As suggested, we added an insight on the subject, explaning the correlation as a pathogenetic aspect on page 2 of 21 lines 56-64 including the references 13-15.
Reviewer 3 Report
Comments and Suggestions for AuthorsDear authors,
you've tried to review a hige number of autoimmune diseases in connection or in contradiction with plasma cells dyscrasias. However, it looks a bit controversial and/or excessive. You've given a lot of information but haven't support it with any results. There are no data on incidences of autoimmune diseases among, for example, multiple myeloma patients and healthy controls, or vise versa. No clear conclusion had been made. I think you should try to make your article more clear and precise.
Comments on the Quality of English LanguageMain comment concerns acronyms - they are rarely introduced at the site of first citation, usually they occur on second or third citation. Some of the acronyms had been introduced twice, a few were given without explanation.
Then, some references lack commas, parenthesis, spaces.
Author Response
Dear authors,
you've tried to review a hige number of autoimmune diseases in connection or in contradiction with plasma cells dyscrasias. However, it looks a bit controversial and/or excessive. You've given a lot of information but haven't support it with any results. There are no data on incidences of autoimmune diseases among, for example, multiple myeloma patients and healthy controls, or vise versa. No clear conclusion had been made. I think you should try to make your article more clear and precise.

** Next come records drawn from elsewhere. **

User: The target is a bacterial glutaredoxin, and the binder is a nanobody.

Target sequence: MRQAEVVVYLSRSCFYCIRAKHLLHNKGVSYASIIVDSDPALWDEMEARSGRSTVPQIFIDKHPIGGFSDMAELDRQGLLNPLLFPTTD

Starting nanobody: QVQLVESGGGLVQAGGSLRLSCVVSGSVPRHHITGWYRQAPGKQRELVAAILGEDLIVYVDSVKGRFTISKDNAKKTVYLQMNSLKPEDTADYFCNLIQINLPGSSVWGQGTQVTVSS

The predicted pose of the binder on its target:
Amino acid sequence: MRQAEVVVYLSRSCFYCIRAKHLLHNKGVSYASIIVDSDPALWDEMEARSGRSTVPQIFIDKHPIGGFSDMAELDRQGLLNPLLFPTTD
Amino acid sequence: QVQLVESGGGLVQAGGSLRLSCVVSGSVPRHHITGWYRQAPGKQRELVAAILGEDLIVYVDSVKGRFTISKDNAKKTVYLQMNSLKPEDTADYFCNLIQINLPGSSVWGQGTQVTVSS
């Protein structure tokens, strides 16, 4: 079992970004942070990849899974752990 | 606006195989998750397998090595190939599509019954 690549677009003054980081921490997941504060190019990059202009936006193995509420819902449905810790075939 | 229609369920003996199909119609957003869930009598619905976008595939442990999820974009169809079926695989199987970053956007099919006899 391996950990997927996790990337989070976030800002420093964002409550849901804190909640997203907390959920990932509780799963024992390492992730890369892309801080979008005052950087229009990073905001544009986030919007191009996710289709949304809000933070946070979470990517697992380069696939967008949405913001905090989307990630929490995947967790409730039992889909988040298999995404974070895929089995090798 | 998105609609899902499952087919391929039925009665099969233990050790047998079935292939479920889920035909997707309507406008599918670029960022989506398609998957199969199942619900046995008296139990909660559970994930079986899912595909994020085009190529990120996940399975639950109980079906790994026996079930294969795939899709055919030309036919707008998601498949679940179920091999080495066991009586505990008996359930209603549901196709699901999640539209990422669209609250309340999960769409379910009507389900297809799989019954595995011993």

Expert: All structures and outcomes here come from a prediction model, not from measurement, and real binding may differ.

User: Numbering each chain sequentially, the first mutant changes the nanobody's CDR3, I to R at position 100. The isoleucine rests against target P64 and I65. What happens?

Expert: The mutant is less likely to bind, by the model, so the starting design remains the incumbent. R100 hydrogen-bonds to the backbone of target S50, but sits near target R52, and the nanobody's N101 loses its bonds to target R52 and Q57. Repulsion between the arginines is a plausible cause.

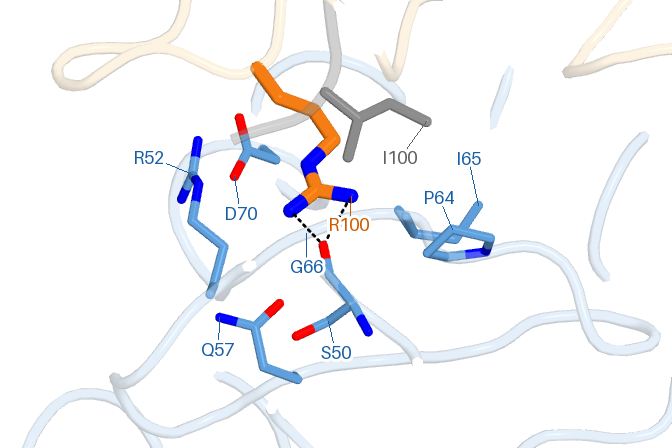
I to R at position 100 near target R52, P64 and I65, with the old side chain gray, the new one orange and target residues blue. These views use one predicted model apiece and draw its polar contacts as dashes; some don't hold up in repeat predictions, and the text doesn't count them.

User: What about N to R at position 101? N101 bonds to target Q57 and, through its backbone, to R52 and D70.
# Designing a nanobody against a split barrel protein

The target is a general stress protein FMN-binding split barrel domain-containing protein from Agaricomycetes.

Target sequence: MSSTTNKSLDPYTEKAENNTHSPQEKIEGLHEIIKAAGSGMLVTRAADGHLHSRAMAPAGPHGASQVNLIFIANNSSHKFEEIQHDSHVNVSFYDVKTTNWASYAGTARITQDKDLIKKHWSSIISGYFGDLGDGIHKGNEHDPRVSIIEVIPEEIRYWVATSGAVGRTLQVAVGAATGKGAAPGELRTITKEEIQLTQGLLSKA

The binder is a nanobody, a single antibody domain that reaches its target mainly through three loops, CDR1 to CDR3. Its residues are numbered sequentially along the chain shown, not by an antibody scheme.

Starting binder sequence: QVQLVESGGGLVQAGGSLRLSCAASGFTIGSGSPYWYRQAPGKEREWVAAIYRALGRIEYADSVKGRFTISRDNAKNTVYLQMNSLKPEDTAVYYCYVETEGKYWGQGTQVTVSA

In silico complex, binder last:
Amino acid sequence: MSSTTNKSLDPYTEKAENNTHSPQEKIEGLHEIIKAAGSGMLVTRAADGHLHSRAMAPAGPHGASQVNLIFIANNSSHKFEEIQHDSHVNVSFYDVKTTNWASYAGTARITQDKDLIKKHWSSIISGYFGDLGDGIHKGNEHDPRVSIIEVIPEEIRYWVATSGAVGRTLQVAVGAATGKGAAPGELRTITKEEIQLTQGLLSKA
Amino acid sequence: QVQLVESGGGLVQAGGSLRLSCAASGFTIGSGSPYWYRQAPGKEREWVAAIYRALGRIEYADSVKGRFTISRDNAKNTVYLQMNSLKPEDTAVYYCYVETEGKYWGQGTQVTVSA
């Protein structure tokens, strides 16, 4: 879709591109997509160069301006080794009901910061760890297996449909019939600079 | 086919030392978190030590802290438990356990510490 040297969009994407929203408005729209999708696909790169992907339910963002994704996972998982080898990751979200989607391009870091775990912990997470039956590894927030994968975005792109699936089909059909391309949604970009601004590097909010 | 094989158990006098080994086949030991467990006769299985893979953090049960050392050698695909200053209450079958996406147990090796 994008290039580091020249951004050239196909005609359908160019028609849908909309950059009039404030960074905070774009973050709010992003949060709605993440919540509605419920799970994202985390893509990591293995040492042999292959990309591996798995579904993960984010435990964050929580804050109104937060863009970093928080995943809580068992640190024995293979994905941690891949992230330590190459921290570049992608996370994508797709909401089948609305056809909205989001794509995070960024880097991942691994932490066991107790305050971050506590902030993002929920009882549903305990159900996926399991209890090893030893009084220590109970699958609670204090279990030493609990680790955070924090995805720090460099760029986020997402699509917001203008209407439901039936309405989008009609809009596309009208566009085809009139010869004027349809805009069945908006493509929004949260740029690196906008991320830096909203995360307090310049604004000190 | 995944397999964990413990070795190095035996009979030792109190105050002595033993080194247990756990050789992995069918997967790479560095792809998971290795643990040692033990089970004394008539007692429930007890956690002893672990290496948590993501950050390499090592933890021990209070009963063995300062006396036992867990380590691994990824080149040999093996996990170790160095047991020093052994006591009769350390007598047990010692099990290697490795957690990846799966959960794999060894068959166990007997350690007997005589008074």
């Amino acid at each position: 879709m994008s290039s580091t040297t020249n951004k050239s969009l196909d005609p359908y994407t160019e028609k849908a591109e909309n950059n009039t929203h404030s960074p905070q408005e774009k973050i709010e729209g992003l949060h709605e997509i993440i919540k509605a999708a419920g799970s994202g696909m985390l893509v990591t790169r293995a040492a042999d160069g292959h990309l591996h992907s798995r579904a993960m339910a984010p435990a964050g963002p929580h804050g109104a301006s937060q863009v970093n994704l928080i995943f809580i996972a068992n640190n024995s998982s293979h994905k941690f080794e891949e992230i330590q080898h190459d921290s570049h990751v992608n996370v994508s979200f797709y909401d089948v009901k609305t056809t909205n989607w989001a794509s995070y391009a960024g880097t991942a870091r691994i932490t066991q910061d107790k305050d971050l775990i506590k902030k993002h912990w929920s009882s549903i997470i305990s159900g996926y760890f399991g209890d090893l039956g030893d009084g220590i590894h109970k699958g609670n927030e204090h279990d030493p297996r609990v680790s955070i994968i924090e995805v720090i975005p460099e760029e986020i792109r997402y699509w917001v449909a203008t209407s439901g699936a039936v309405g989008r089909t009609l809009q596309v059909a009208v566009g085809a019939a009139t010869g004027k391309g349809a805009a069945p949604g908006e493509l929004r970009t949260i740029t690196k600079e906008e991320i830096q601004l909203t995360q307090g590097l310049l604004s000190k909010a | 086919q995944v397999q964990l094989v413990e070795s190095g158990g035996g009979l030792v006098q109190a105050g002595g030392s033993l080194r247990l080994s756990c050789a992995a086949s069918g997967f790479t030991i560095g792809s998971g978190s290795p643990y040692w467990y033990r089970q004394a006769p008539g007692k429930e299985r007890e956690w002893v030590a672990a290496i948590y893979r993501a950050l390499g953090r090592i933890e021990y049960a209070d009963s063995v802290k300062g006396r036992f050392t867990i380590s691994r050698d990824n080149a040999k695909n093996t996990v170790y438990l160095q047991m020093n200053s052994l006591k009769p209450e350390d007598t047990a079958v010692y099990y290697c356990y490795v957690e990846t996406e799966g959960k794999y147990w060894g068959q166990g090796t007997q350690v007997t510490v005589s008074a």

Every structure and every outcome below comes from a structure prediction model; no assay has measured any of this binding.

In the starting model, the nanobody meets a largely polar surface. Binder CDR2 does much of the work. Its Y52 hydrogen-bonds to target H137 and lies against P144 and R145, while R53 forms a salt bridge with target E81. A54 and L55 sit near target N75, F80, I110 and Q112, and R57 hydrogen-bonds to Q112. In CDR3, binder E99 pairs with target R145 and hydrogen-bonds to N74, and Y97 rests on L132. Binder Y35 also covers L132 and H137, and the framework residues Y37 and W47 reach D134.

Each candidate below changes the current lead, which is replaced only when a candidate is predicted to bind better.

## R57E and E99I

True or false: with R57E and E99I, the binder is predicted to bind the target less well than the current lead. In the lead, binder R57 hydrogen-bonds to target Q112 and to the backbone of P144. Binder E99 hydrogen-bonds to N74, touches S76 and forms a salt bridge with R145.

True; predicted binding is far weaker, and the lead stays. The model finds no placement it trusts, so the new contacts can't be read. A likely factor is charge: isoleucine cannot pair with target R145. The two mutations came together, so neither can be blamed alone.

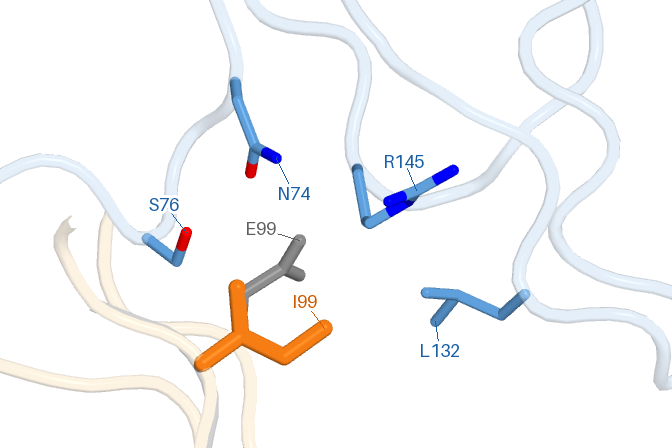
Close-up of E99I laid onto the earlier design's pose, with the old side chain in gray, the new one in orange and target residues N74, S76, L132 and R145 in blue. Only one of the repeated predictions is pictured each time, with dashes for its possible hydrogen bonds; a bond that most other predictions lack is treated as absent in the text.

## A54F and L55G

We revised the concerned paragraph, including the missing data where available to paragraph 2.2 on page 5 of 21 lines 181-182 and lines 196-197 and including the sentence “For some conditions such as PBC, CIDP and GCA the estimate of the incidence was not possible to make as we referred to studies with scant case series, but which were carefully considered to support our association between ADs and MM” to paragraph 2.2 on page 6 of 21 lines 237-239.
Main comment concerns acronyms - they are rarely introduced at the site of first citation, usually they occur on second or third citation. Some of the acronyms had been introduced twice, a few were given without explanation.
Then, some references lack commas, parenthesis, spaces.
The issue has been addressed in the review file.
Round 2
Reviewer 3 Report
Comments and Suggestions for AuthorsDear authors, I'm satisfied with the corrections you've made.